Il conflitto è muto, la rabbia è cieca, l’odio è sordo: ma li sentiamo solo quando facciamo del male a qualcuno, anche (e soprattutto) a noi stessi. Ed è per questo che “Strife” sembra così insensato e freddo ai primi ascolti. Le ventate riecheggianti di “Blackout”, sostenute per pochi momenti dalla desolazione fatta melodia, la marziale avanguardia di “From Glory into Where” e i convulsi ronzii drone spietatamente noise di “Deceit” li sentiamo veramente quando ci lasciano con l’amaro in bocca, alla fine. Quando tutto tace soffocando nella polvere, e gli unici in grado di parlare saremo solo noi.
Ma c’è sempre posto per qualche sprazzo di emozione a malapena concessaci: tanta generosità la dobbiamo a “Forlorn pt.2”, ammesso che di emozione si tratti. Preferirei definirla come affresco di uno scenario post-apocalittico, nel quale non stonerebbero comunque i due manichini in copertina. Altra traccia di grigio sentimentalismo malcelato è “The Sweet Hereafter”, il lato B di “Forlorn”, quello più commovente e colorato dai rintocchi di un pianoforte. Ma tutto il resto di “Strife” macina la stessa formula: forma astratta, enigmatica e confusa, contenuti da sviscerare e, perché no, da plasmare con l’immaginazione. Cos’è dunque in definitiva? Un lavoro contorto e molto chiuso in se stesso, e forse è meglio così, perchè rischierebbe di perdere il suo vero scopo: incrinare il silenzio della discordia, e ricordare quanto questa sia insensata e malata.

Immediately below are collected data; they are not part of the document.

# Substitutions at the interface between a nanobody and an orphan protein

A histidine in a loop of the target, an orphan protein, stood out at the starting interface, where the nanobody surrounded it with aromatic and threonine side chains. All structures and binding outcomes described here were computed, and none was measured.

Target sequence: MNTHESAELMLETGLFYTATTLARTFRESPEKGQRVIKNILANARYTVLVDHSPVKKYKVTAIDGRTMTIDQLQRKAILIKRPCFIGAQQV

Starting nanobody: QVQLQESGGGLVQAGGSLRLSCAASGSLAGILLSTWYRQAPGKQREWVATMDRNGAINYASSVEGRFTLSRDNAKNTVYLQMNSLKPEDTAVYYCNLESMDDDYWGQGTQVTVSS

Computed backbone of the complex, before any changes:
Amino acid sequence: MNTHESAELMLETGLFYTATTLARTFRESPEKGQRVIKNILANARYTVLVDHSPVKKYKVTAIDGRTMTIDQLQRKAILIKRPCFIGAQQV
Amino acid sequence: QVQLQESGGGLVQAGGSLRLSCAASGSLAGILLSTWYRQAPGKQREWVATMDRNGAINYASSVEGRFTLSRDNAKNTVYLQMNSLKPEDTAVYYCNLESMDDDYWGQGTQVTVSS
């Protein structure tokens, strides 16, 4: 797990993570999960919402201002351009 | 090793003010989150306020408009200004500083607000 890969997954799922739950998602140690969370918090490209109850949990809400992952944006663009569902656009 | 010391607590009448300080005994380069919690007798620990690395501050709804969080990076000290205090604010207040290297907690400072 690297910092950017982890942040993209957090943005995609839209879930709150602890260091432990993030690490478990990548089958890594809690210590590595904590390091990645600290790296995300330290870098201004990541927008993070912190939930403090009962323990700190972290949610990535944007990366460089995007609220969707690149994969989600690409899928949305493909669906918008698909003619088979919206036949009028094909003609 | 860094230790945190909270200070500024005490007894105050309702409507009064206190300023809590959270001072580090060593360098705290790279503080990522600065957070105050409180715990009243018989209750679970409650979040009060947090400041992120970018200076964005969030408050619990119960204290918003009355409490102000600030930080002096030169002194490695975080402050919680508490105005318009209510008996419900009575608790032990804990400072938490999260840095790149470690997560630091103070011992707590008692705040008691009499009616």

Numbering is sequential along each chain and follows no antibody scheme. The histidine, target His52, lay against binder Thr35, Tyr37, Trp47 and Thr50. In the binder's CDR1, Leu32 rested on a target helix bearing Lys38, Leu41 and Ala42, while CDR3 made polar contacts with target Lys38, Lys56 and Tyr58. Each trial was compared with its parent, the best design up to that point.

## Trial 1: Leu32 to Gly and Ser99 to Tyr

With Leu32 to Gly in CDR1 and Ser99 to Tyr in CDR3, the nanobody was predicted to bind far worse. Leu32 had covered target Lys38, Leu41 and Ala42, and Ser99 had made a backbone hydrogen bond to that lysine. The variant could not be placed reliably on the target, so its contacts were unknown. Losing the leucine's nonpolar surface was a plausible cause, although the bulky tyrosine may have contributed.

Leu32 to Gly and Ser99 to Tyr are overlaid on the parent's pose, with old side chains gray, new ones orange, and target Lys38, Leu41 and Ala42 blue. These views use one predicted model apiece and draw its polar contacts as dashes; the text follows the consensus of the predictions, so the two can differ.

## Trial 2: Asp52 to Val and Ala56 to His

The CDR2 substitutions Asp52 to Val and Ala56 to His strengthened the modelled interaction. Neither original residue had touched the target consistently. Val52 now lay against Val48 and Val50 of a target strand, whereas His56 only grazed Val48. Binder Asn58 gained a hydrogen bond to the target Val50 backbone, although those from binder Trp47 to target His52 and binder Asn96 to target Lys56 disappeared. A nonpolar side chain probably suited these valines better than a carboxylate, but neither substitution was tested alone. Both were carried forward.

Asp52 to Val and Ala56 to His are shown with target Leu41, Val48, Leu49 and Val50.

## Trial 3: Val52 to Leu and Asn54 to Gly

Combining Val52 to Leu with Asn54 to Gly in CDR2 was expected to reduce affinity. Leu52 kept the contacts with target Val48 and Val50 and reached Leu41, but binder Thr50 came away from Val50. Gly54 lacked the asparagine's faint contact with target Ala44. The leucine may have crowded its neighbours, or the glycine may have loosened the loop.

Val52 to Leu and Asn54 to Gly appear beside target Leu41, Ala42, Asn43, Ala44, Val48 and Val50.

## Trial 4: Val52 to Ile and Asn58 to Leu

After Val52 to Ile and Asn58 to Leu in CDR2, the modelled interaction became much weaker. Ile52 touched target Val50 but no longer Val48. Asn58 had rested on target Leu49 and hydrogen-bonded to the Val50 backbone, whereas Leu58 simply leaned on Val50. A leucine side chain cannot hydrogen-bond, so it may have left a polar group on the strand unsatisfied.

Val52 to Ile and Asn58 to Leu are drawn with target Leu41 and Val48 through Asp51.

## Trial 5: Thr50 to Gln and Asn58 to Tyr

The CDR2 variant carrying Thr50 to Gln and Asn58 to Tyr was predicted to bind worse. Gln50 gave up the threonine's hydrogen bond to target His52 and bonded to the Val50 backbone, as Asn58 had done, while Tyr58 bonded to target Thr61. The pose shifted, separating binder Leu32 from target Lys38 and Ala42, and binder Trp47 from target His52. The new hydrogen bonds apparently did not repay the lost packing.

E forse, forse arriverà il giorno in cui tutti avranno il coraggio di chiedersi scusa.
“Le armi avanzano silenziosamente solo per scoprire che nulla è stato veramente ottenuto. Le antiche ingiustizie rimangono, i conflitti recenti si aggiungono a quelli passati. Tutto questo suona deprimente? Penso proprio di sì.”